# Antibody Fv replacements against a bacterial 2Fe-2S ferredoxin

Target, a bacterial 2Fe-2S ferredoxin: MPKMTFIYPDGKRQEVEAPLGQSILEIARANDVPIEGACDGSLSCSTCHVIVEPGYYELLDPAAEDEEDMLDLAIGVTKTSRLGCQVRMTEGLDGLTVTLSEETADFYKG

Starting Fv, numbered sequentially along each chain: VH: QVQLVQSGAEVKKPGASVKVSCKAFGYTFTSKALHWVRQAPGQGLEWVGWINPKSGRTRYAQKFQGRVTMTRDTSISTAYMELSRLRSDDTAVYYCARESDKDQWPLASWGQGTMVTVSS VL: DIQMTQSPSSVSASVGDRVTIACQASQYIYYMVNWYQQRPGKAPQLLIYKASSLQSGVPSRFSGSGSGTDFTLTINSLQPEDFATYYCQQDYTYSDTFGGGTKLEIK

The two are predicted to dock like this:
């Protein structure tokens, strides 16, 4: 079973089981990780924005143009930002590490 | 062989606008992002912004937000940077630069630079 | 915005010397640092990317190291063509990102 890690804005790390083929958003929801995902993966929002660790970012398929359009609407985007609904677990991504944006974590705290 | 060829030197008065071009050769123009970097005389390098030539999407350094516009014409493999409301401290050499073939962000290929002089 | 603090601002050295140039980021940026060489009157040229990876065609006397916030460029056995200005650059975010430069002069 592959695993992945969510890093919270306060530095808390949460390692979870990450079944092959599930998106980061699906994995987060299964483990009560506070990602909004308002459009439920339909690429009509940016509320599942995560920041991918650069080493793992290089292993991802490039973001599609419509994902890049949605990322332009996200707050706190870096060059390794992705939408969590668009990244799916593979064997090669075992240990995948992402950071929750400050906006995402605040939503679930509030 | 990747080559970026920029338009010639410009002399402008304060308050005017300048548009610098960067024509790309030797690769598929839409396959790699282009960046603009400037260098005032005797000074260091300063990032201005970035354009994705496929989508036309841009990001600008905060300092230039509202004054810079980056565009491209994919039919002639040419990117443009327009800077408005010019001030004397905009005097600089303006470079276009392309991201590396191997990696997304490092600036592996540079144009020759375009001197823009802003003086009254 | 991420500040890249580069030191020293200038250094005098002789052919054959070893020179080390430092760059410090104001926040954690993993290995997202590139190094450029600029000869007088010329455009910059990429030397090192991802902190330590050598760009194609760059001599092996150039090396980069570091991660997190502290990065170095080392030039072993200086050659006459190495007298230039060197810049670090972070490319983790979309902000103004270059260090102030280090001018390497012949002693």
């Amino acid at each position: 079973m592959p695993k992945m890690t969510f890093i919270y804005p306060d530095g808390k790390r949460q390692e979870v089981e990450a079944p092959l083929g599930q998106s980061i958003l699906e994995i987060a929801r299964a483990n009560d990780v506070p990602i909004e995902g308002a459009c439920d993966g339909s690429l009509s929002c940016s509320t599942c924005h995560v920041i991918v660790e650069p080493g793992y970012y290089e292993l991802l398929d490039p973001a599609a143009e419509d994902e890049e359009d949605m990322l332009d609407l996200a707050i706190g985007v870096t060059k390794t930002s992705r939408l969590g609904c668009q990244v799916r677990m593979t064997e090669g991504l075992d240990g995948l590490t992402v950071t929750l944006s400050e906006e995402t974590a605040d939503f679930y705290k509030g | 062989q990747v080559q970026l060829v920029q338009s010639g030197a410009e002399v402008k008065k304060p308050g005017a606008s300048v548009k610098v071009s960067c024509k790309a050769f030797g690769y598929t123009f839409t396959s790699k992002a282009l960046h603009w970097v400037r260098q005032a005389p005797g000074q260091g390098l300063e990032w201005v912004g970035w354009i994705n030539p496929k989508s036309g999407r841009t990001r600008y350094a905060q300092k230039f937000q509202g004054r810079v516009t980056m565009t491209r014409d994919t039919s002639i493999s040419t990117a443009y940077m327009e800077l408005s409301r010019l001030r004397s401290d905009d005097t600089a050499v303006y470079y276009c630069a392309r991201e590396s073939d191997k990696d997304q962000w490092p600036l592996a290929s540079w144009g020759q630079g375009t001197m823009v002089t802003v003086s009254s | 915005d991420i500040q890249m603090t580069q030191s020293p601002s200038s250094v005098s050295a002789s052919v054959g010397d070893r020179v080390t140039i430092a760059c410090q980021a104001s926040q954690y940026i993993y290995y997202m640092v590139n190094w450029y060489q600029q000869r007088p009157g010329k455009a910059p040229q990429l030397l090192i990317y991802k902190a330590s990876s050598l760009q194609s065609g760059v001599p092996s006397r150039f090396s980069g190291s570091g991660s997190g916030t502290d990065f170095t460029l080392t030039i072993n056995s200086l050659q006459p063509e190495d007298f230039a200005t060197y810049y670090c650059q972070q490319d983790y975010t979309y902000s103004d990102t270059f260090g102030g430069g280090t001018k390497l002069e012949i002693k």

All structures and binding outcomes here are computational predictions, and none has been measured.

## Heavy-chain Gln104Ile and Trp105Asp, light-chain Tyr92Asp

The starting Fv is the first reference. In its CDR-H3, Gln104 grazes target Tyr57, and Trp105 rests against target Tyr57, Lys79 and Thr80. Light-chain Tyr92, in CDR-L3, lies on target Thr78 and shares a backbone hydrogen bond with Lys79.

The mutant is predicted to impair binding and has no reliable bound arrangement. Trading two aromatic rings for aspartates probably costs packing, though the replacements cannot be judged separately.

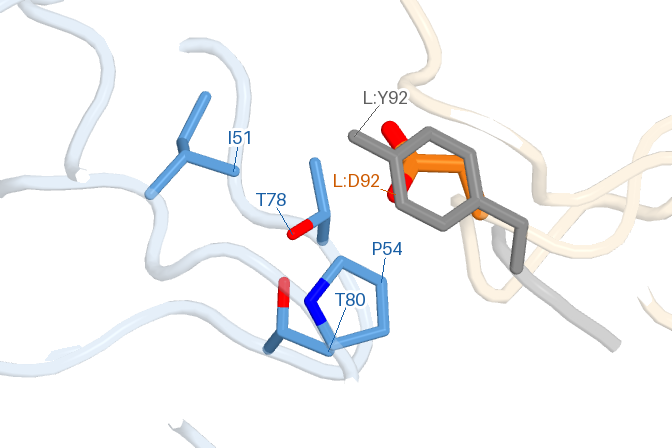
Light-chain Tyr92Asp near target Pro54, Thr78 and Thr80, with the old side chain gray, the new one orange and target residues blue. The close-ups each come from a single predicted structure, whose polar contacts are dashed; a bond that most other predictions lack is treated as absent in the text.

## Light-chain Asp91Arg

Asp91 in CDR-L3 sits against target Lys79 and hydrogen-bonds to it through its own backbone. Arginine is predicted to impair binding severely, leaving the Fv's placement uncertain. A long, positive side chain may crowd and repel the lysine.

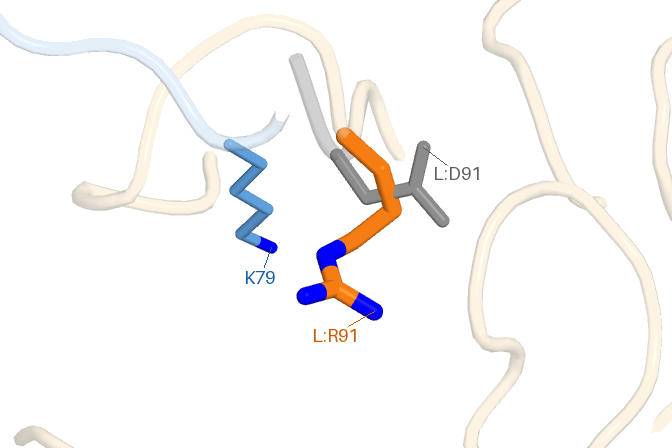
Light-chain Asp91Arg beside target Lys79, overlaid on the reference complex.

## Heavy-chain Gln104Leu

────────────────

▶ **PROBLEM DETAILS**: A verbatim copy of every record above is required, with all pictures omitted.

▶ **WRITTEN RESPONSE**:
# Antibody Fv replacements against a bacterial 2Fe-2S ferredoxin

Target, a bacterial 2Fe-2S ferredoxin: MPKMTFIYPDGKRQEVEAPLGQSILEIARANDVPIEGACDGSLSCSTCHVIVEPGYYELLDPAAEDEEDMLDLAIGVTKTSRLGCQVRMTEGLDGLTVTLSEETADFYKG

Starting Fv, numbered sequentially along each chain: VH: QVQLVQSGAEVKKPGASVKVSCKAFGYTFTSKALHWVRQAPGQGLEWVGWINPKSGRTRYAQKFQGRVTMTRDTSISTAYMELSRLRSDDTAVYYCARESDKDQWPLASWGQGTMVTVSS VL: DIQMTQSPSSVSASVGDRVTIACQASQYIYYMVNWYQQRPGKAPQLLIYKASSLQSGVPSRFSGSGSGTDFTLTINSLQPEDFATYYCQQDYTYSDTFGGGTKLEIK

The two are predicted to dock like this:
């Protein structure tokens, strides 16, 4: 079973089981990780924005143009930002590490 | 062989606008992002912004937000940077630069630079 | 915005010397640092990317190291063509990102 890690804005790390083929958003929801995902993966929002660790970012398929359009609407985007609904677990991504944006974590705290 | 060829030197008065071009050769123009970097005389390098030539999407350094516009014409493999409301401290050499073939962000290929002089 | 603090601002050295140039980021940026060489009157040229990876065609006397916030460029056995200005650059975010430069002069 592959695993992945969510890093919270306060530095808390949460390692979870990450079944092959599930998106980061699906994995987060299964483990009560506070990602909004308002459009439920339909690429009509940016509320599942995560920041991918650069080493793992290089292993991802490039973001599609419509994902890049949605990322332009996200707050706190870096060059390794992705939408969590668009990244799916593979064997090669075992240990995948992402950071929750400050906006995402605040939503679930509030 | 990747080559970026920029338009010639410009002399402008304060308050005017300048548009610098960067024509790309030797690769598929839409396959790699282009960046603009400037260098005032005797000074260091300063990032201005970035354009994705496929989508036309841009990001600008905060300092230039509202004054810079980056565009491209994919039919002639040419990117443009327009800077408005010019001030004397905009005097600089303006470079276009392309991201590396191997990696997304490092600036592996540079144009020759375009001197823009802003003086009254 | 991420500040890249580069030191020293200038250094005098002789052919054959070893020179080390430092760059410090104001926040954690993993290995997202590139190094450029600029000869007088010329455009910059990429030397090192991802902190330590050598760009194609760059001599092996150039090396980069570091991660997190502290990065170095080392030039072993200086050659006459190495007298230039060197810049670090972070490319983790979309902000103004270059260090102030280090001018390497012949002693």
């Amino acid at each position: 079973m592959p695993k992945m890690t969510f890093i919270y804005p306060d530095g808390k790390r949460q390692e979870v089981e990450a079944p092959l083929g599930q998106s980061i958003l699906e994995i987060a929801r299964a483990n009560d990780v506070p990602i909004e995902g308002a459009c439920d993966g339909s690429l009509s929002c940016s509320t599942c924005h995560v920041i991918v660790e650069p080493g793992y970012y290089e292993l991802l398929d490039p973001a599609a143009e419509d994902e890049e359009d949605m990322l332009d609407l996200a707050i706190g985007v870096t060059k390794t930002s992705r939408l969590g609904c668009q990244v799916r677990m593979t064997e090669g991504l075992d240990g995948l590490t992402v950071t929750l944006s400050e906006e995402t974590a605040d939503f679930y705290k509030g | 062989q990747v080559q970026l060829v920029q338009s010639g030197a410009e002399v402008k008065k304060p308050g005017a606008s300048v548009k610098v071009s960067c024509k790309a050769f030797g690769y598929t123009f839409t396959s790699k992002a282009l960046h603009w970097v400037r260098q005032a005389p005797g000074q260091g390098l300063e990032w201005v912004g970035w354009i994705n030539p496929k989508s036309g999407r841009t990001r600008y350094a905060q300092k230039f937000q509202g004054r810079v516009t980056m565009t491209r014409d994919t039919s002639i493999s040419t990117a443009y940077m327009e800077l408005s409301r010019l001030r004397s401290d905009d005097t600089a050499v303006y470079y276009c630069a392309r991201e590396s073939d191997k990696d997304q962000w490092p600036l592996a290929s540079w144009g020759q630079g375009t001197m823009v002089t802003v003086s009254s | 915005d991420i500040q890249m603090t580069q030191s020293p601002s200038s250094v005098s050295a002789s052919v054959g010397d070893r020179v080390t140039i430092a760059c410090q980021a104001s926040q954690y940026i993993y290995y997202m640092v590139n190094w450029y060489q600029q000869r007088p009157g010329k455009a910059p040229q990429l030397l090192i990317y991802k902190a330590s990876s050598l760009q194609s065609g760059v001599p092996s006397r150039f090396s980069g190291s570091g991660s997190g916030t502290d990065f170095t460029l080392t030039i072993n056995s200086l050659q006459p063509e190495d007298f230039a200005t060197y810049y670090c650059q972070q490319d983790y975010t979309y902000s103004d990102t270059f260090g102030g430069g280090t001018k390497l002069e012949i002693k």

All structures and binding outcomes here are computational predictions, and none has been measured.

## Heavy-chain Gln104Ile and Trp105Asp, light-chain Tyr92Asp

The starting Fv is the first reference. In its CDR-H3, Gln104 grazes target Tyr57, and Trp105 rests against target Tyr57, Lys79 and Thr80. Light-chain Tyr92, in CDR-L3, lies on target Thr78 and shares a backbone hydrogen bond with Lys79.

The mutant is predicted to impair binding and has no reliable bound arrangement. Trading two aromatic rings for aspartates probably costs packing, though the replacements cannot be judged separately.

Light-chain Tyr92Asp near target Pro54, Thr78 and Thr80, with the old side chain gray, the new one orange and target residues blue. The close-ups each come from a single predicted structure, whose polar contacts are dashed; a bond that most other predictions lack is treated as absent in the text.

## Light-chain Asp91Arg

Asp91 in CDR-L3 sits against target Lys79 and hydrogen-bonds to it through its own backbone. Arginine is predicted to impair binding severely, leaving the Fv's placement uncertain. A long, positive side chain may crowd and repel the lysine.

Light-chain Asp91Arg beside target Lys79, overlaid on the reference complex.

## Heavy-chain Gln104Leu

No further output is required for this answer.